Catalog pages, here reduced in size, show that, for instance, a 4 ? quart chamber pot could be had by the retailer, a dozen for $9, drinking mugs - $2
a dozen. How reasonable!
"Old English Gray Ware," the familiar gray being the most common, was just one of the mottled shades, however, there were also light blue, dark
blue, turquoise, black, green and brown called onyx. Those were all mottled prettily but there were all white pieces after 1900 which had a blue edging. Were
they hospital ware? In an "American Monthly" magazine in 1900 an advertisement by the "Agate L & G Manufacturing Co." stated that of the seventeen companies then making enamelware in the nation, an "analysis of the coating revealed that in every instance either Arsenic, Lead and Antimony and in
a few cases, all three of those insidious poisons had been found!!"
In the manufacture of enamelware it prompted buyers to realize that the fusing point was not reached until the iron of which the frame was made,
was about to melt, it was thereby combined with the pure vitreous composition which formed
a clinch or perfect union which no subsequent heat
could destroy. That sold it. Most companies used a paper label to identify the manufacturer although the early product of the Lalance and Grosjean Co.
whose advertisements appear here, burnt their logo, "L & G" into the bottom of the item.
Boasting of their serious intent, the St. Louis Stamping Co. (Missouri) requested their output's trademark (a granite pot) be read to note that it
was "patented" which had been done May 30, 1876, early in the Centennial year of the USA.

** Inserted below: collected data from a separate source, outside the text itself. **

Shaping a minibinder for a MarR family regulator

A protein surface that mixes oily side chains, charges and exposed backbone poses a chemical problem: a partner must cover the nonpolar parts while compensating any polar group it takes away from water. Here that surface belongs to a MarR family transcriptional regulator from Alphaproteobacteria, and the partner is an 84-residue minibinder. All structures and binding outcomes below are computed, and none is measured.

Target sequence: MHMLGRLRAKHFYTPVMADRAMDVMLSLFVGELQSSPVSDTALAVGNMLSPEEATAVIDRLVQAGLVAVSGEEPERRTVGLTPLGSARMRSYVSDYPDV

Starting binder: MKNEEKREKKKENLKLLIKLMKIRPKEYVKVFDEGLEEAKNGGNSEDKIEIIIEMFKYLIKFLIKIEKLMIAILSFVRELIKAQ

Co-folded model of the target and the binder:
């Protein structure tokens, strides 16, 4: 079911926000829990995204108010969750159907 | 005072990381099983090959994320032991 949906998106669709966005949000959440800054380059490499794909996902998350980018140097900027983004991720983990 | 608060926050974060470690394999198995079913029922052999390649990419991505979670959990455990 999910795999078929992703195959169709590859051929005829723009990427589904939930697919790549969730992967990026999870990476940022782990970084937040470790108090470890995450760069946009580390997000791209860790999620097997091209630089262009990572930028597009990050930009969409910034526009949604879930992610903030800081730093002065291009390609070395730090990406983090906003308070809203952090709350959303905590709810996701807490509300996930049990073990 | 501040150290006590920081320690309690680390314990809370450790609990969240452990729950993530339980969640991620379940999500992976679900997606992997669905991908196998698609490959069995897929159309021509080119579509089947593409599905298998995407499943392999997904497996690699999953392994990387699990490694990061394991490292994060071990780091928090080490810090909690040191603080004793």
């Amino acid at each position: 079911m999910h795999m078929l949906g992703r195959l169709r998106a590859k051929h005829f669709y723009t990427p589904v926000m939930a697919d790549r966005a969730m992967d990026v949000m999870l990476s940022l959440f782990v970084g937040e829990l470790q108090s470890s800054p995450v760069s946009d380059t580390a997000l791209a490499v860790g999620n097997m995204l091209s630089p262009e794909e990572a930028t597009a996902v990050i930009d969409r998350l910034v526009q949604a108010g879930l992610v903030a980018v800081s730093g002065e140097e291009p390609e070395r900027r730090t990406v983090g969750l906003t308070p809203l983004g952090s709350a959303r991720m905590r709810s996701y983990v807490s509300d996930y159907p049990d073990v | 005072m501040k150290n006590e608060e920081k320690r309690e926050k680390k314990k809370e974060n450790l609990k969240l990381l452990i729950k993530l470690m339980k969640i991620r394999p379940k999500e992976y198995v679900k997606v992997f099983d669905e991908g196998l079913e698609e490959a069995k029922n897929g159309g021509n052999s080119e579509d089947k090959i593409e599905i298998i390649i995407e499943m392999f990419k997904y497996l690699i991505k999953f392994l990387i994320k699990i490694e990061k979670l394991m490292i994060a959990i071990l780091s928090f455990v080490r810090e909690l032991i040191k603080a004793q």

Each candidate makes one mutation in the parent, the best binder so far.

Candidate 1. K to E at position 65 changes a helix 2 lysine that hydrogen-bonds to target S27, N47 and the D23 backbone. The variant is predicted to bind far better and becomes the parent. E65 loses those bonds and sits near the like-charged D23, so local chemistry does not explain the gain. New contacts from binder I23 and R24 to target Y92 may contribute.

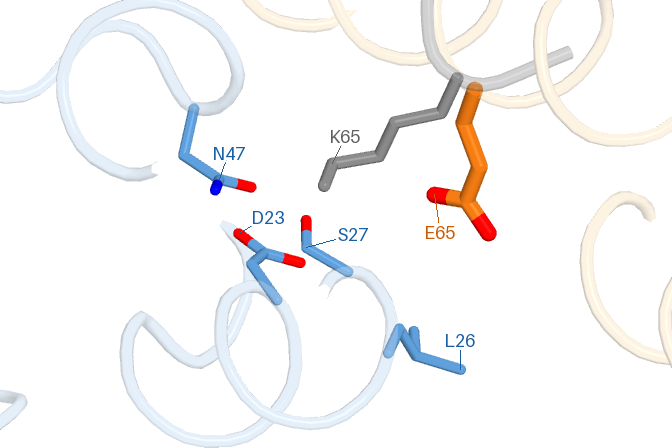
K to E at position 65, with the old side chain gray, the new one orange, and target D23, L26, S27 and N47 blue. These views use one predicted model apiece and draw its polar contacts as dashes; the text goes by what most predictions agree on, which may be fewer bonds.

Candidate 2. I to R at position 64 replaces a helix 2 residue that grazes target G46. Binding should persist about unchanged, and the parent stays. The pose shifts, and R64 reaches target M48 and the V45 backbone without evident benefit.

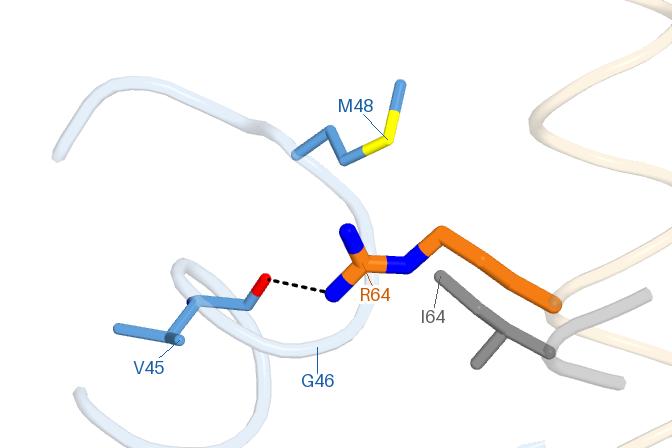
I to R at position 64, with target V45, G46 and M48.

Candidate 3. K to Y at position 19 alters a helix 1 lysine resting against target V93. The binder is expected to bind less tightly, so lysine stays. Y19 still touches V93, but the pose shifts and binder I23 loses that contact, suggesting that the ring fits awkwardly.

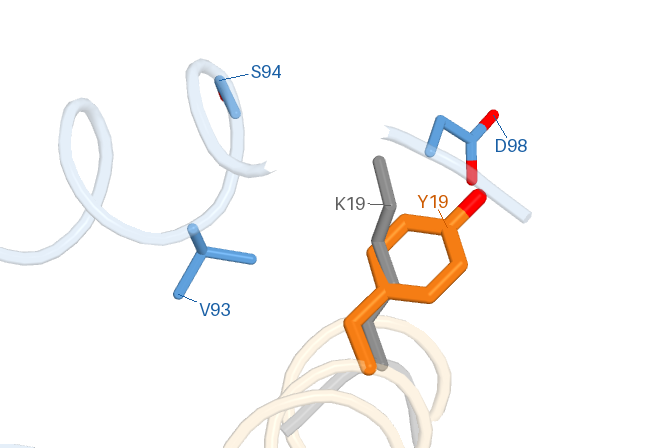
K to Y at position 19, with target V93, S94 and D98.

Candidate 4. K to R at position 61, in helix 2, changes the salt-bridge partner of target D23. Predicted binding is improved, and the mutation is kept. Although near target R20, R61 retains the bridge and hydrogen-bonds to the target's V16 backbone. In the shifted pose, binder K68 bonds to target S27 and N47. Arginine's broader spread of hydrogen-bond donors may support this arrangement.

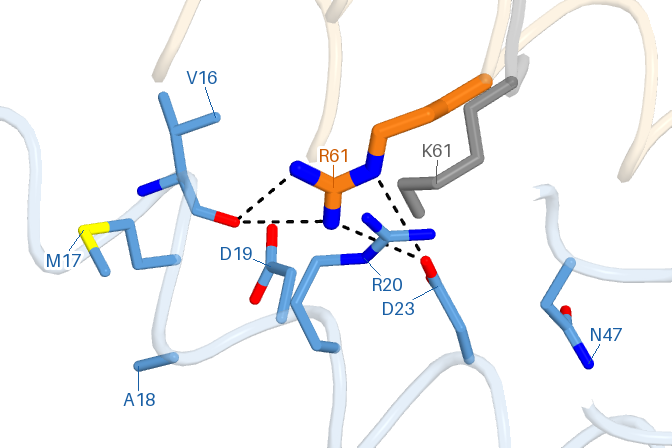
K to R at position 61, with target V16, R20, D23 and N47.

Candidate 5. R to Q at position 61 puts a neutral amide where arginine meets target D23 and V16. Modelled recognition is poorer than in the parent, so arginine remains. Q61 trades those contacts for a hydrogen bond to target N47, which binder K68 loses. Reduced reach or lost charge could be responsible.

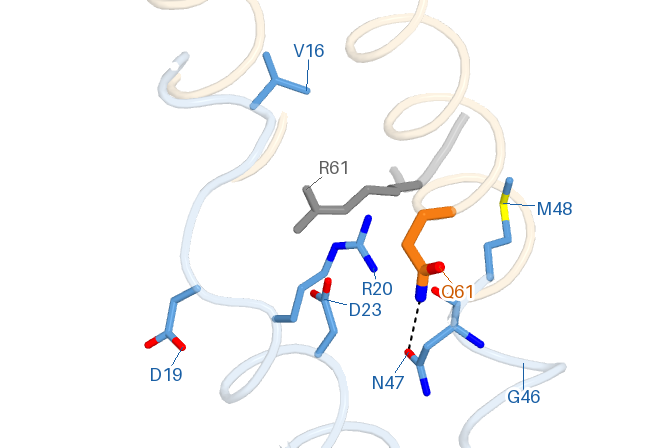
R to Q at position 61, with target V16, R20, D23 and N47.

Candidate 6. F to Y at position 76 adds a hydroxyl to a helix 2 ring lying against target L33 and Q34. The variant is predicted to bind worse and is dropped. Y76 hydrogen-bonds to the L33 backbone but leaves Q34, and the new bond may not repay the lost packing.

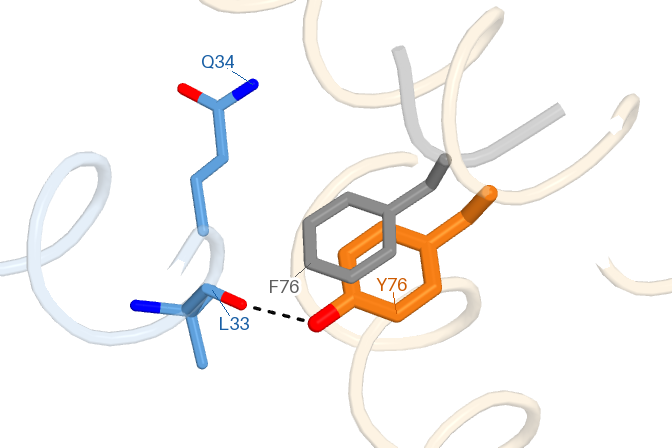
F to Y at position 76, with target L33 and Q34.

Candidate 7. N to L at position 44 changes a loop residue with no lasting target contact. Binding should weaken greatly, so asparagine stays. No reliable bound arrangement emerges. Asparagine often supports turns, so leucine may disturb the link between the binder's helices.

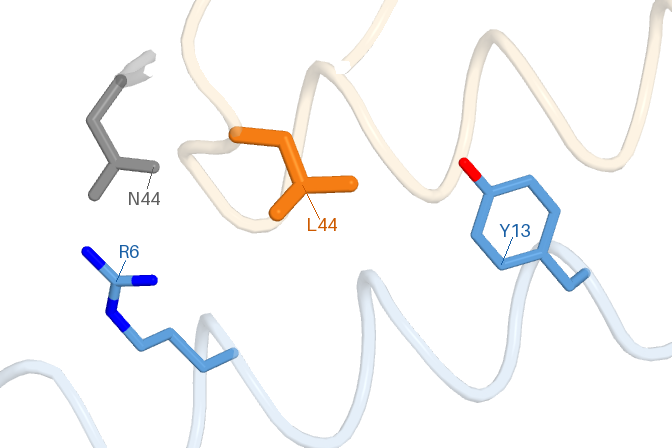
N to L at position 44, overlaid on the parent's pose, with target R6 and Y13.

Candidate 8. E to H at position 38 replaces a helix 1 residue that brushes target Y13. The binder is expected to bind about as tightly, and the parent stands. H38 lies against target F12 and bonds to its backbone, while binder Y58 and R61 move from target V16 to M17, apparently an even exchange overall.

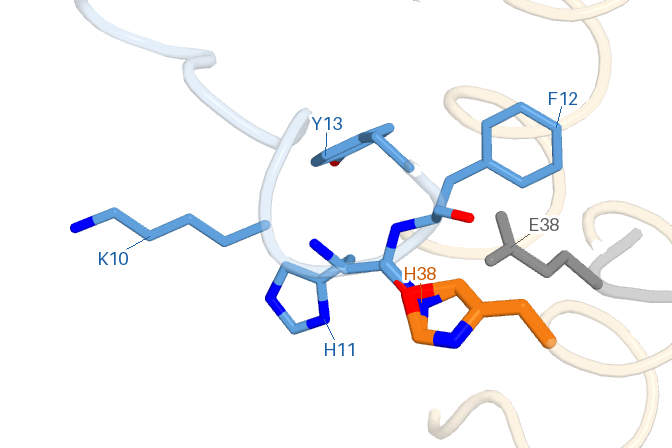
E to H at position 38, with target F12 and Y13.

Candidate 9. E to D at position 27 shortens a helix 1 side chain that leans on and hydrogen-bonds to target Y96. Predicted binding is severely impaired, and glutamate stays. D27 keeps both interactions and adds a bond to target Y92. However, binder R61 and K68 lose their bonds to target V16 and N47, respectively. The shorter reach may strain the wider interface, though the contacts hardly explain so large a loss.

Enamelware is still produced today and many old pieces exist to tempt a buyer like me, for instance, whose utility room walls are rampant with the
blues. So we see that Agate ware was popular here in the Northwest. Some of that which you see in flea markets or antique shops is really only thirty-forty
years old and its "New" colors like red, yellow. black and bright blue are a little too garish to call old. But the yellow sure looks great filled with stew or chili
or dumplings and chicken gravy or . . . . OK, OK its May, no time for the hot and heavy. Look instead at the interesting patterns on your graniteware. You
might find Italy or the state of Maine, Tasmania or the profile of Elvis in the mottled finish.